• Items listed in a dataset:
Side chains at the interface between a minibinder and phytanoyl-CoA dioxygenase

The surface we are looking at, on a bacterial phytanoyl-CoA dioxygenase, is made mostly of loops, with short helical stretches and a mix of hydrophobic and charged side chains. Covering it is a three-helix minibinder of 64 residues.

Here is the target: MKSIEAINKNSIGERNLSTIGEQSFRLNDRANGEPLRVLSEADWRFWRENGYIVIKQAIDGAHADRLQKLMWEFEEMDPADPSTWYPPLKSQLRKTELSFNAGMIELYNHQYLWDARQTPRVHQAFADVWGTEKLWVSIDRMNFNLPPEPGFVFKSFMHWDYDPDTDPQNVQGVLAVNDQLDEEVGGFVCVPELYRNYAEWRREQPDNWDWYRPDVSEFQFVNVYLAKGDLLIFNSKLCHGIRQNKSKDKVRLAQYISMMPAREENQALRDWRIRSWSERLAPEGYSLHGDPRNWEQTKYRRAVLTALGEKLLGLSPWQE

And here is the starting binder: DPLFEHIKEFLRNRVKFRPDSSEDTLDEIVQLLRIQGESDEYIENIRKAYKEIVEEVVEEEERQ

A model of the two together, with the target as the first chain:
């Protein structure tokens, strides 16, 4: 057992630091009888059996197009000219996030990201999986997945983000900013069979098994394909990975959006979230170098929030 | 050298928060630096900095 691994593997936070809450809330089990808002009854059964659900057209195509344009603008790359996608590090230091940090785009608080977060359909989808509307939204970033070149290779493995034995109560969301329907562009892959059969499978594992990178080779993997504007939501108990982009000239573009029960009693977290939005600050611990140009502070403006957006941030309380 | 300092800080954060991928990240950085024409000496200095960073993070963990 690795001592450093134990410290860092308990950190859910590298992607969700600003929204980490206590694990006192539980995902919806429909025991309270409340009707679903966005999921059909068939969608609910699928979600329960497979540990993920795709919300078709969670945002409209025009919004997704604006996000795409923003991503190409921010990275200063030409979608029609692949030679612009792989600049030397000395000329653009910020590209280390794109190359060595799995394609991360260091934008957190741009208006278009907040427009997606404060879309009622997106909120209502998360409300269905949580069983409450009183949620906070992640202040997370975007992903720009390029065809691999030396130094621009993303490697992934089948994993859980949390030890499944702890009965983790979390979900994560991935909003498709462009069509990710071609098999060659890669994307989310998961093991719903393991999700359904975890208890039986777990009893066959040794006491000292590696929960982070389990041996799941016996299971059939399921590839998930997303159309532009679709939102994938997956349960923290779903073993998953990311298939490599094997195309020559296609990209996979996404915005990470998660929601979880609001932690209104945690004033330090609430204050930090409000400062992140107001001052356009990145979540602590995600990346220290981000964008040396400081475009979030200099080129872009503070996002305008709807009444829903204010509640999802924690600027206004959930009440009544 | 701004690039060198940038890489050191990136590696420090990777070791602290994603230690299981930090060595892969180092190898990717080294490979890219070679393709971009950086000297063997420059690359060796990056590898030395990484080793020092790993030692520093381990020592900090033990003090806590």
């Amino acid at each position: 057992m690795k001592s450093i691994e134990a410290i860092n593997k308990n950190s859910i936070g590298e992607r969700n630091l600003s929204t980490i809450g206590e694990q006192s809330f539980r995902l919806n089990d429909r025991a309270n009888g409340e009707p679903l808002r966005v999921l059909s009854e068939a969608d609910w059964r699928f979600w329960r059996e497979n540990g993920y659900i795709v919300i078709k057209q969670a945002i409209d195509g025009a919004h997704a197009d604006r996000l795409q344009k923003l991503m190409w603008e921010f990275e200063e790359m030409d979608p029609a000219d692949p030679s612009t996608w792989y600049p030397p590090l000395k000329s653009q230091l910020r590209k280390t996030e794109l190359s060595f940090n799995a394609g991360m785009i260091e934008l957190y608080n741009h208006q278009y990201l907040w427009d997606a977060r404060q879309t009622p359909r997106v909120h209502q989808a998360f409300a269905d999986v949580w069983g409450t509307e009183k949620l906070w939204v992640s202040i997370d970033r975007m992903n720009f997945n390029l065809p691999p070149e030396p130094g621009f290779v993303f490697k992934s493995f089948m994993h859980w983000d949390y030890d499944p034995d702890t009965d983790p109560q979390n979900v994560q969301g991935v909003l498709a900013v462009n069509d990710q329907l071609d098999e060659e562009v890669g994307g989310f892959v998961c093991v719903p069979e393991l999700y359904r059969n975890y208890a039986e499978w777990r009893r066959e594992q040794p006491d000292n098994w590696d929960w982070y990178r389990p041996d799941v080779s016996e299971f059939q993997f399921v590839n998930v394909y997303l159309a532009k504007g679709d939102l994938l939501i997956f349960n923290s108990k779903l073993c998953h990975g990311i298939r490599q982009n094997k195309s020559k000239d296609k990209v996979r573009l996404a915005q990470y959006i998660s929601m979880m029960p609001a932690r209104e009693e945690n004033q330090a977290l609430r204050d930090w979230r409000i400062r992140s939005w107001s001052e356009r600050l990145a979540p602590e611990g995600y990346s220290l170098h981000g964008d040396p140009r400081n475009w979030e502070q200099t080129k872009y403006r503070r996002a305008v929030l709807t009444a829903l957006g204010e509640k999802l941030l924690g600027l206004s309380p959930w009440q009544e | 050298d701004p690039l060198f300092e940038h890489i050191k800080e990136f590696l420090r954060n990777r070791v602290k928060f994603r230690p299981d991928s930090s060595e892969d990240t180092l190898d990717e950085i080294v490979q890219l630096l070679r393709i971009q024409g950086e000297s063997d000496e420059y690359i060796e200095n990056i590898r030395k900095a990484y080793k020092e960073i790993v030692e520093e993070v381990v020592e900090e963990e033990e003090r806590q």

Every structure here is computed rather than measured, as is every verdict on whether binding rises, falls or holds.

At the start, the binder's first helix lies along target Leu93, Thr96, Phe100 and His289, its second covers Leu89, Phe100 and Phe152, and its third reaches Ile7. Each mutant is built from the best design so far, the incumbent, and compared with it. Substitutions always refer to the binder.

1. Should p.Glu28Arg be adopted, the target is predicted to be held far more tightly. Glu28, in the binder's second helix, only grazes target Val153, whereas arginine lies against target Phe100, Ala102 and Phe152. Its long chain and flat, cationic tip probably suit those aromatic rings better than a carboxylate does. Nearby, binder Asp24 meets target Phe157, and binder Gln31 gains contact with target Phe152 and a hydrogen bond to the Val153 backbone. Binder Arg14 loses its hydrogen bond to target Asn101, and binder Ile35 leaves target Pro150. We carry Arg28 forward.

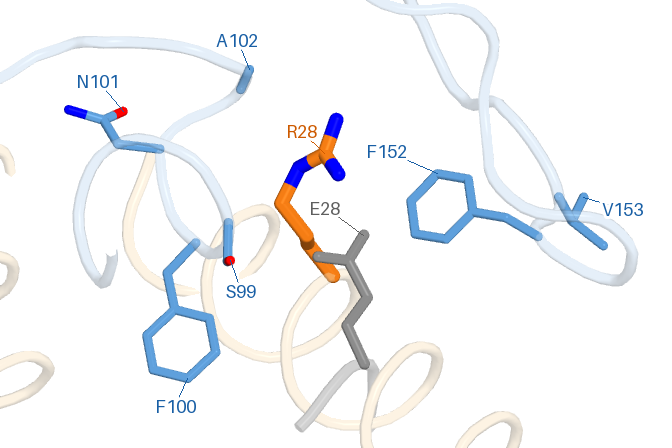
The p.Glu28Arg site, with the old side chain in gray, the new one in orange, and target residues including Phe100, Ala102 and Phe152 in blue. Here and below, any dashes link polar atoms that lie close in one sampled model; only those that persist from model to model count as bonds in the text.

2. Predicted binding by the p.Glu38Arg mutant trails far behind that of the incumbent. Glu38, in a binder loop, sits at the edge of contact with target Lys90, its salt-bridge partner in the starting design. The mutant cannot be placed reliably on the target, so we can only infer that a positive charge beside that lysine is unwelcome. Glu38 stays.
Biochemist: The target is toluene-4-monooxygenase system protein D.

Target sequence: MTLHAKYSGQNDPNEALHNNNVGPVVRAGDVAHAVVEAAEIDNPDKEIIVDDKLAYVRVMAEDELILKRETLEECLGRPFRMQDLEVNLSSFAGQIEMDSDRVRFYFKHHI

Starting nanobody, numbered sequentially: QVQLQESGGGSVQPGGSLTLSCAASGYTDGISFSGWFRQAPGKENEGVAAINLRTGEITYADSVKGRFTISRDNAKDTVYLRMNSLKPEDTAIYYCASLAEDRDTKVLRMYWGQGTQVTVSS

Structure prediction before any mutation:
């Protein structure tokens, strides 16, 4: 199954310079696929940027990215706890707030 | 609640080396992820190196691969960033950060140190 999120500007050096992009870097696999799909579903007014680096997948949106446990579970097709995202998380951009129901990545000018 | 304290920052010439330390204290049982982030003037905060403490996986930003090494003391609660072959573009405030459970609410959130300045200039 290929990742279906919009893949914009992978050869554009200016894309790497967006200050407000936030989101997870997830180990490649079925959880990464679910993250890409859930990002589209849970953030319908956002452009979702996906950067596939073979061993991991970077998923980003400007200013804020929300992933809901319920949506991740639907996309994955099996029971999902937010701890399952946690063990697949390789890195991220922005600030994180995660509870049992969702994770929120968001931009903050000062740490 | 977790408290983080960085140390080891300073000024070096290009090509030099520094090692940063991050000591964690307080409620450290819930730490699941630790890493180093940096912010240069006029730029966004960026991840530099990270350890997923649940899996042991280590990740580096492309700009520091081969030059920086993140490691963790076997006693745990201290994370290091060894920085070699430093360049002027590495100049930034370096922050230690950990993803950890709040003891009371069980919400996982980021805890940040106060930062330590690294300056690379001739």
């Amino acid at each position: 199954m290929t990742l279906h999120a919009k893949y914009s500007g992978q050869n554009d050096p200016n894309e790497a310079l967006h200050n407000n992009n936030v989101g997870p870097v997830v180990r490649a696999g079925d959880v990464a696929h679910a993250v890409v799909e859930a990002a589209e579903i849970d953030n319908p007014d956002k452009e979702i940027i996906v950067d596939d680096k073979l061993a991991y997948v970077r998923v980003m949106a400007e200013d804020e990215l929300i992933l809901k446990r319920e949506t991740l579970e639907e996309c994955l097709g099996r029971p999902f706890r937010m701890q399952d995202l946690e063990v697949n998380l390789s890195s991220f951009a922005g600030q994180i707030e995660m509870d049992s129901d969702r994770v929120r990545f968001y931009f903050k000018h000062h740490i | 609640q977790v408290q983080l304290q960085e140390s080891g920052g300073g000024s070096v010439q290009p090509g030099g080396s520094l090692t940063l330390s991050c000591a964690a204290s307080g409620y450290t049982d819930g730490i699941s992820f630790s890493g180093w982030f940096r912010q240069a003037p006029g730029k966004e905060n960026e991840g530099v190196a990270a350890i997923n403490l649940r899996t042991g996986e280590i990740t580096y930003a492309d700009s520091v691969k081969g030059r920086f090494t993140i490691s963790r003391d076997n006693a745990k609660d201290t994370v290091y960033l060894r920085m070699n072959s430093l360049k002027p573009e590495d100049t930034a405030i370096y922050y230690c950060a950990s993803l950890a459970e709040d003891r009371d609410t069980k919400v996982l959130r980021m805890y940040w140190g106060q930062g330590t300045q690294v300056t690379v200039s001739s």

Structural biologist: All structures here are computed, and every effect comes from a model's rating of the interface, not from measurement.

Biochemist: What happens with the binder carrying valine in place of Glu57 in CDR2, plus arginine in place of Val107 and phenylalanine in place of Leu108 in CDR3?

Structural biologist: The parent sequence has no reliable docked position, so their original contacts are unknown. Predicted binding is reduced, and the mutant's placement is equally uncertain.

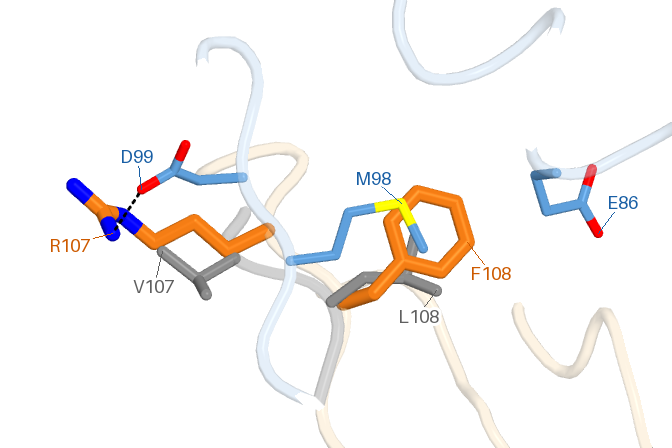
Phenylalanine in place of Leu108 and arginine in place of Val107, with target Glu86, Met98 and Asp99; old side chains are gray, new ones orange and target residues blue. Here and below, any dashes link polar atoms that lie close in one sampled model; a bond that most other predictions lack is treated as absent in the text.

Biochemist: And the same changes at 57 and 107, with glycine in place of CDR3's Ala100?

• TASK DESCRIPTION: Would you output, unchanged, each line from the start of the records to the line that holds "A model of the", both included and nothing else?

• EXPECTED ANSWER:
Side chains at the interface between a minibinder and phytanoyl-CoA dioxygenase

The surface we are looking at, on a bacterial phytanoyl-CoA dioxygenase, is made mostly of loops, with short helical stretches and a mix of hydrophobic and charged side chains. Covering it is a three-helix minibinder of 64 residues.

Here is the target: MKSIEAINKNSIGERNLSTIGEQSFRLNDRANGEPLRVLSEADWRFWRENGYIVIKQAIDGAHADRLQKLMWEFEEMDPADPSTWYPPLKSQLRKTELSFNAGMIELYNHQYLWDARQTPRVHQAFADVWGTEKLWVSIDRMNFNLPPEPGFVFKSFMHWDYDPDTDPQNVQGVLAVNDQLDEEVGGFVCVPELYRNYAEWRREQPDNWDWYRPDVSEFQFVNVYLAKGDLLIFNSKLCHGIRQNKSKDKVRLAQYISMMPAREENQALRDWRIRSWSERLAPEGYSLHGDPRNWEQTKYRRAVLTALGEKLLGLSPWQE

And here is the starting binder: DPLFEHIKEFLRNRVKFRPDSSEDTLDEIVQLLRIQGESDEYIENIRKAYKEIVEEVVEEEERQ

A model of the two together, with the target as the first chain:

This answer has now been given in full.